İnsan kaynaklarına ve iş hayatına göre “ideal kişiliği” tanımlamadan önce kişiliği tanımlamaya ihtiyacımız olduğunu düşünmekteyiz. Kişiliği bir kişiyi diğerinden ayıran özeliklerin bütünü olarak değerlendirebiliriz. Kişinin sosyal çevrede, diğerleriyle kurduğu, tutarlı ve yapılanmış ama en önemlisi onu diğerlerinden ayıran özellik “kişilik”tir. Burada ana konu, kişilik tanımının birbirinden farklı olması değil, kişiliği oluşturan özelliklerin her bir kişide farklı olarak bir araya gelmesidir.
Her bir kişinin kişiliği “biricik” olarak tanımlanır ve doğal olarak da herkesin birbirinden farklı kişilik özellikleri bulunmaktadır. Kişiliğin diğerleri gözüyle değerlendirilen kısmına itibar denir. Ötekinin kişiliği bu boyutu bakanın gözünden tanımlanır. Buradaki önemli konu, bir başkasının kişiliğini değerlendirirken referans aldığımız noktanın “kendimiz” olmasıdır.
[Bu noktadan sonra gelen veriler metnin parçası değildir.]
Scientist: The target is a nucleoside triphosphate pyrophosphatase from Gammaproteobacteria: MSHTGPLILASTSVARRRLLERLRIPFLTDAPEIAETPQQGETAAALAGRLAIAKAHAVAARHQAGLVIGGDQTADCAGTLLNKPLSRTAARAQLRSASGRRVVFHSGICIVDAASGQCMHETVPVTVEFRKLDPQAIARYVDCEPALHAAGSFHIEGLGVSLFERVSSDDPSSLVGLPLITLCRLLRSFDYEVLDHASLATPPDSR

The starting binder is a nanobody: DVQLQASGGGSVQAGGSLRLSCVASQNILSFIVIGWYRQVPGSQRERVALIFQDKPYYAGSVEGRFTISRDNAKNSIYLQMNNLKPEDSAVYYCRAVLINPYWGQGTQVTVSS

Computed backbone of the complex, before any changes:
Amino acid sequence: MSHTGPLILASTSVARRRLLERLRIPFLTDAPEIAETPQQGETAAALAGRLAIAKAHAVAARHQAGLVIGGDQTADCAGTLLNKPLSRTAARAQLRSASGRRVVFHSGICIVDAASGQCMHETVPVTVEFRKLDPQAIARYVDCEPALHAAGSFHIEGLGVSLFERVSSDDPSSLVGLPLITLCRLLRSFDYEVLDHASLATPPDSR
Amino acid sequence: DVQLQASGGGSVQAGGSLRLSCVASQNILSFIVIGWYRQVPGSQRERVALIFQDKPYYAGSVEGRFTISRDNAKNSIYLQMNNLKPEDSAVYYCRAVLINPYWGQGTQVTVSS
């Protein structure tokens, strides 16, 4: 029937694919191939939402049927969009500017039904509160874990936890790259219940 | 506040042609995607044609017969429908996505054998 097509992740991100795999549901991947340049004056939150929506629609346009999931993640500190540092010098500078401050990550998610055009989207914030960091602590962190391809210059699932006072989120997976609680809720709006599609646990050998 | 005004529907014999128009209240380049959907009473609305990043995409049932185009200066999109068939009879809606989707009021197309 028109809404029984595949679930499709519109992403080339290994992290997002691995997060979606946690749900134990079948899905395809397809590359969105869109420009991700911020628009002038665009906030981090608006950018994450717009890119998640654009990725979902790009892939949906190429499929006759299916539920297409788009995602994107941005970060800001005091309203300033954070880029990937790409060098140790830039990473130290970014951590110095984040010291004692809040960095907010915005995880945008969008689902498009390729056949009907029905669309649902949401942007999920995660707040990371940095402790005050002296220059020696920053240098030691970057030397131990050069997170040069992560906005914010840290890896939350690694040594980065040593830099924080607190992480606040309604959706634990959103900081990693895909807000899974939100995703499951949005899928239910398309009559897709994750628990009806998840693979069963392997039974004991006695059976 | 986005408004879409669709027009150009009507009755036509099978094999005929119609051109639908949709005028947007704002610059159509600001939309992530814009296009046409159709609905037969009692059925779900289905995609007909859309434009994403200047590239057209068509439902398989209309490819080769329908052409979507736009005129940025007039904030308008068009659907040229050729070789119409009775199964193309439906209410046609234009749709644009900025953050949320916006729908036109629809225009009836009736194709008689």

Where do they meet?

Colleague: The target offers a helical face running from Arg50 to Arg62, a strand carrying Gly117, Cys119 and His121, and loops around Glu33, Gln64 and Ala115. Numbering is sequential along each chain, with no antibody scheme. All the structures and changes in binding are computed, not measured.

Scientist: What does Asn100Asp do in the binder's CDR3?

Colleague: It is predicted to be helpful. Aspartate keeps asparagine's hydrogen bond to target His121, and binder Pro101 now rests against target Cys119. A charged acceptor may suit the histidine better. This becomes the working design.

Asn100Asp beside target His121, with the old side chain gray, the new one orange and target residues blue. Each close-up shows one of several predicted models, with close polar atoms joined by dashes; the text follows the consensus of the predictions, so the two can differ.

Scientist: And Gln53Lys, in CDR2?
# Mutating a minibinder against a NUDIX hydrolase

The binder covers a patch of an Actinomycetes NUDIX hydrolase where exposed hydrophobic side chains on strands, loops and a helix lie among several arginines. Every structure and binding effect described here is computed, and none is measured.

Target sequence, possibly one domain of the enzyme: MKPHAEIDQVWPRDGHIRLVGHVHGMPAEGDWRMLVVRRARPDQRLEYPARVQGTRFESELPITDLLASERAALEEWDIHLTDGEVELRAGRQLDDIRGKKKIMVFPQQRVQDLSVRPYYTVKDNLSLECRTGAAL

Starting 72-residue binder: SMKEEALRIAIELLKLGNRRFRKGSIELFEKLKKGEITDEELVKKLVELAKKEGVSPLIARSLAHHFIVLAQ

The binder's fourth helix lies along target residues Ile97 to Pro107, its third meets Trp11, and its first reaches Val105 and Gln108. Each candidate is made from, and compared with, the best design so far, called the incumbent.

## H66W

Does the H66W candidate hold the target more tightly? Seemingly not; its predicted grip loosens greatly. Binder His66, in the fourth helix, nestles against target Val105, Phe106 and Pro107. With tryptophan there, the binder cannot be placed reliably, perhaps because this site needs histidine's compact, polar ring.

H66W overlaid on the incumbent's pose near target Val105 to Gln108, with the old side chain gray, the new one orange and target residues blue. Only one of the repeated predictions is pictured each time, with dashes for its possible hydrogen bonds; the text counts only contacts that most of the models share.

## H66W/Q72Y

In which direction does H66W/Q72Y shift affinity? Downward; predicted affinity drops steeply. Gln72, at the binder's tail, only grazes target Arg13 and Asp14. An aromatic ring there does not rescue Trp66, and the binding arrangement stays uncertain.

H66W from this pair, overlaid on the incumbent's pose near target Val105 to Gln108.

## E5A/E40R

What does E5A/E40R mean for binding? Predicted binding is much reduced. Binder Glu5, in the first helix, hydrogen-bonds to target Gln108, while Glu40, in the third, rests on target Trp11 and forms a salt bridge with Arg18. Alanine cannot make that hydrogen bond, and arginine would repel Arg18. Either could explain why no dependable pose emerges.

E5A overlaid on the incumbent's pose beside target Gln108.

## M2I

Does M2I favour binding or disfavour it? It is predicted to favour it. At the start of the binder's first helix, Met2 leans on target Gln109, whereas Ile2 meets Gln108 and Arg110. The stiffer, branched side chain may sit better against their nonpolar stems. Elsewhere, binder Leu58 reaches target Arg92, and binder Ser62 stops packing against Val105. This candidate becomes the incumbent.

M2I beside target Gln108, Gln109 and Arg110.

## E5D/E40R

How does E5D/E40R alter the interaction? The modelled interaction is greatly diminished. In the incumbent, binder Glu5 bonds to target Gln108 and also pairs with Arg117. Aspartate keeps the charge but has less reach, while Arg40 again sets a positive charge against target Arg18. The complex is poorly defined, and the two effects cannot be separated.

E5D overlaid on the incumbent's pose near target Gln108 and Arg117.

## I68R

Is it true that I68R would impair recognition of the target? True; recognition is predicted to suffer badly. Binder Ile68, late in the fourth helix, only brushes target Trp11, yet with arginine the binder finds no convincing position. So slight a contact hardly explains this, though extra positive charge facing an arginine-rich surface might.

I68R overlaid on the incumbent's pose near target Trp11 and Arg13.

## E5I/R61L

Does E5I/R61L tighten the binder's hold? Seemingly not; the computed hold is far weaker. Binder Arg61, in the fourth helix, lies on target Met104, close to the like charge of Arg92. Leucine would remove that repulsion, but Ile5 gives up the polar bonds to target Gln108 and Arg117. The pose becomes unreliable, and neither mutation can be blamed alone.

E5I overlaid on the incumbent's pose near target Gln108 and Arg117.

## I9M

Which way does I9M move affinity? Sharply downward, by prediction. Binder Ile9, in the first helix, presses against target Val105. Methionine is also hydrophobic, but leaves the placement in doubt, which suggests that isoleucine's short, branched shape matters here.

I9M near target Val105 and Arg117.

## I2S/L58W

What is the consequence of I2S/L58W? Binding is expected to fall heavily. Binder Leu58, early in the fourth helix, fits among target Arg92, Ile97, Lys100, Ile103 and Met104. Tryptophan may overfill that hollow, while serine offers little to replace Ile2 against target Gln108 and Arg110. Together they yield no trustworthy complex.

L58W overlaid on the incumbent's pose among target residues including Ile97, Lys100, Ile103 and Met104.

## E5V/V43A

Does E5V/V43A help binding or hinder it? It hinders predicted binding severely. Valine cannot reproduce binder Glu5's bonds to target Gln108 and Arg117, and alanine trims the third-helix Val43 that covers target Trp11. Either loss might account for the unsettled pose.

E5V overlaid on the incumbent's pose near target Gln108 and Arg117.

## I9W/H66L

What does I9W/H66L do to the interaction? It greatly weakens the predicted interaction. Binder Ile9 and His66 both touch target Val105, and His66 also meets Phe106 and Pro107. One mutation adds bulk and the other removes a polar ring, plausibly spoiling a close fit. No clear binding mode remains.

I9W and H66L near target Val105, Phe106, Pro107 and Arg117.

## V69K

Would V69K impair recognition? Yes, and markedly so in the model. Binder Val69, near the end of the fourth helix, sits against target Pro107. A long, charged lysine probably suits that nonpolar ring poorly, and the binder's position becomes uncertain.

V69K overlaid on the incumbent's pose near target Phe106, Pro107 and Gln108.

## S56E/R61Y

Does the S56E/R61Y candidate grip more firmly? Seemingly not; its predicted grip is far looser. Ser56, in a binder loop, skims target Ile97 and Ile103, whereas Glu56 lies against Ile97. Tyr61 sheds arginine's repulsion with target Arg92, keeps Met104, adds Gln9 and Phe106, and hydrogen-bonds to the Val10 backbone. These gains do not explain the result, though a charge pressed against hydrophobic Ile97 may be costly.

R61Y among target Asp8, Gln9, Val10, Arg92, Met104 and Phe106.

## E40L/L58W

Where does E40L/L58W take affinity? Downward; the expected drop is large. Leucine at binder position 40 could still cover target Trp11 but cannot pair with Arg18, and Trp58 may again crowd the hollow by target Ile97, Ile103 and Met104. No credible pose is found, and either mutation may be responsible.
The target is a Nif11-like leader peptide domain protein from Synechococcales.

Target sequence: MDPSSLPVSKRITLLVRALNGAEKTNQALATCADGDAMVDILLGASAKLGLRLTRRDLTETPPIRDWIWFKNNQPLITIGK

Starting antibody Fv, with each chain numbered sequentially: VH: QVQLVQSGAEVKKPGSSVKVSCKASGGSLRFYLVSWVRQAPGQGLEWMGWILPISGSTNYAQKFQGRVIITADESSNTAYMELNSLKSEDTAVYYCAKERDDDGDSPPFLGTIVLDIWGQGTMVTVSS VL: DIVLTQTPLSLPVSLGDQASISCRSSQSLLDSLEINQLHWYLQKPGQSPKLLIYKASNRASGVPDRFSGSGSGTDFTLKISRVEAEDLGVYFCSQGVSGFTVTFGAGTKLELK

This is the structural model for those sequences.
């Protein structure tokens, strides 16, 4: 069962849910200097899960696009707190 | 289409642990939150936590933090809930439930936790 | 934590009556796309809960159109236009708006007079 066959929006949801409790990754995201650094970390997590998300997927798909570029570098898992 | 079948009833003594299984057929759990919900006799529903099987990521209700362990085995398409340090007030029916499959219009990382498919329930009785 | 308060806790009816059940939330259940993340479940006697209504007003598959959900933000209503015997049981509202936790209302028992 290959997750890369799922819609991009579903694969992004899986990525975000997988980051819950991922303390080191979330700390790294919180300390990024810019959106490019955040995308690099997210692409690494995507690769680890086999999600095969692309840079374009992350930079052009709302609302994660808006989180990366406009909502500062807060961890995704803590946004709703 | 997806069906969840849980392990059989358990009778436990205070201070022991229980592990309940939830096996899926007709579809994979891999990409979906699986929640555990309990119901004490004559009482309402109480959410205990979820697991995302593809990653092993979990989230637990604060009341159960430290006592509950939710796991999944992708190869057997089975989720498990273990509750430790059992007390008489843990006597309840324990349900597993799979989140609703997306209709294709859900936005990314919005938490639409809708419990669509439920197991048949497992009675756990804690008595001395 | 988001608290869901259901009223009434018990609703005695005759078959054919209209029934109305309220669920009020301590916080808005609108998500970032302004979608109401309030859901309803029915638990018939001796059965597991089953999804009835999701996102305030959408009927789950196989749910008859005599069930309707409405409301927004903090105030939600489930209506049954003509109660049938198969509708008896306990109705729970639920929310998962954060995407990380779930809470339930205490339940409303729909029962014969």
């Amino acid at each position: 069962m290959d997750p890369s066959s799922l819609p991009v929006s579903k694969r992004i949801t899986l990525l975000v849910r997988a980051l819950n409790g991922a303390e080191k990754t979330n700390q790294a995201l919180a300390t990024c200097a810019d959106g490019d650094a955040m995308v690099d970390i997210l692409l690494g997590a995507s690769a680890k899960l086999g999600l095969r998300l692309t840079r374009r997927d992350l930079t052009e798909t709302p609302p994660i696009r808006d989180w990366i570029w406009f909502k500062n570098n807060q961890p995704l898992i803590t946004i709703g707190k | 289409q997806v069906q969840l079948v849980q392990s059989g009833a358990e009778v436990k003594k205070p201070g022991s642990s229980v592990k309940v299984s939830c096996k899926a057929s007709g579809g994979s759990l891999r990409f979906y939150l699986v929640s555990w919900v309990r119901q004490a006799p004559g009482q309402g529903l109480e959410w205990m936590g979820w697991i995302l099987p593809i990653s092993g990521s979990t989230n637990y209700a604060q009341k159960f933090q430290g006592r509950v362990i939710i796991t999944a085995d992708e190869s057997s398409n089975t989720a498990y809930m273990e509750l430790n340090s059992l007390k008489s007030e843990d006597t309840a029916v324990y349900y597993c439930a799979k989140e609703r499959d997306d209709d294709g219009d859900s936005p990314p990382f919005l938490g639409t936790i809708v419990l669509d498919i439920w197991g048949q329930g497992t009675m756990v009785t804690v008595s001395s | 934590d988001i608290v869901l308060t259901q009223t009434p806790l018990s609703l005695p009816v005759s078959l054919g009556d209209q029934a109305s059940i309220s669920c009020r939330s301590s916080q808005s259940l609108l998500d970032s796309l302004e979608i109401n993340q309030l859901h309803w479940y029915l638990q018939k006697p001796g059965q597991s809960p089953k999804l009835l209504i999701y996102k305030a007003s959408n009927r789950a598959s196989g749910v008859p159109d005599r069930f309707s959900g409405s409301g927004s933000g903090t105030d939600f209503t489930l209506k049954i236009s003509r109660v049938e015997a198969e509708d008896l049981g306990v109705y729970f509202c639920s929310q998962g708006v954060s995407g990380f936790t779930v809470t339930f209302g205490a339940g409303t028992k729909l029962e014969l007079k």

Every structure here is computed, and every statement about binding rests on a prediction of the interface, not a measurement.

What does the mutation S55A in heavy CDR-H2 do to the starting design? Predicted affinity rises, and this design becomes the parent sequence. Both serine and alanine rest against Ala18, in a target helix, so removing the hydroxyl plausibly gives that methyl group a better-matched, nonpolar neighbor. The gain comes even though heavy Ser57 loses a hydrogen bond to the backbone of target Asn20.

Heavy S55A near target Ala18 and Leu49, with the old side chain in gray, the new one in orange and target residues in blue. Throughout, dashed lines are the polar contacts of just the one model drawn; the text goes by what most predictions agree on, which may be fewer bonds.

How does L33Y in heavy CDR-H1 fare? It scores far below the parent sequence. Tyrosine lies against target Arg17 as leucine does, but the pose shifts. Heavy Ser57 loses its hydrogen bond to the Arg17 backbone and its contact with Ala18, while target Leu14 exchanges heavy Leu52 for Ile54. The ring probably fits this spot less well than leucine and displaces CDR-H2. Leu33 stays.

Karşımızdakinin duygusallığını, sakinliğini, konuşmasını, titizliğini, uzlaşmasını değerlendirirken, kendimize göre bakar ve “onun” kişiliğini tanımlayan bir sıfat kullanırız, çok konuşuyor, dikkatsiz, dağınık, sevimli, sıcak, hırslı vb. Buradaki tanımlamada en önemli olan “bize göre”olmasıdır. İdeal kişilik de aradığımız özelliklerde kişiye göre değişiklik gösterecektir. Bu özellikler açısından baktığımızda ideal kişilik ve/ya kişiliksiz kavramının olmadığını görebiliriz. İdeal özellikleri ise mesleklere, pozisyonlara, dönemlere ve hatta bize göre diye şekillendirip arayabiliriz.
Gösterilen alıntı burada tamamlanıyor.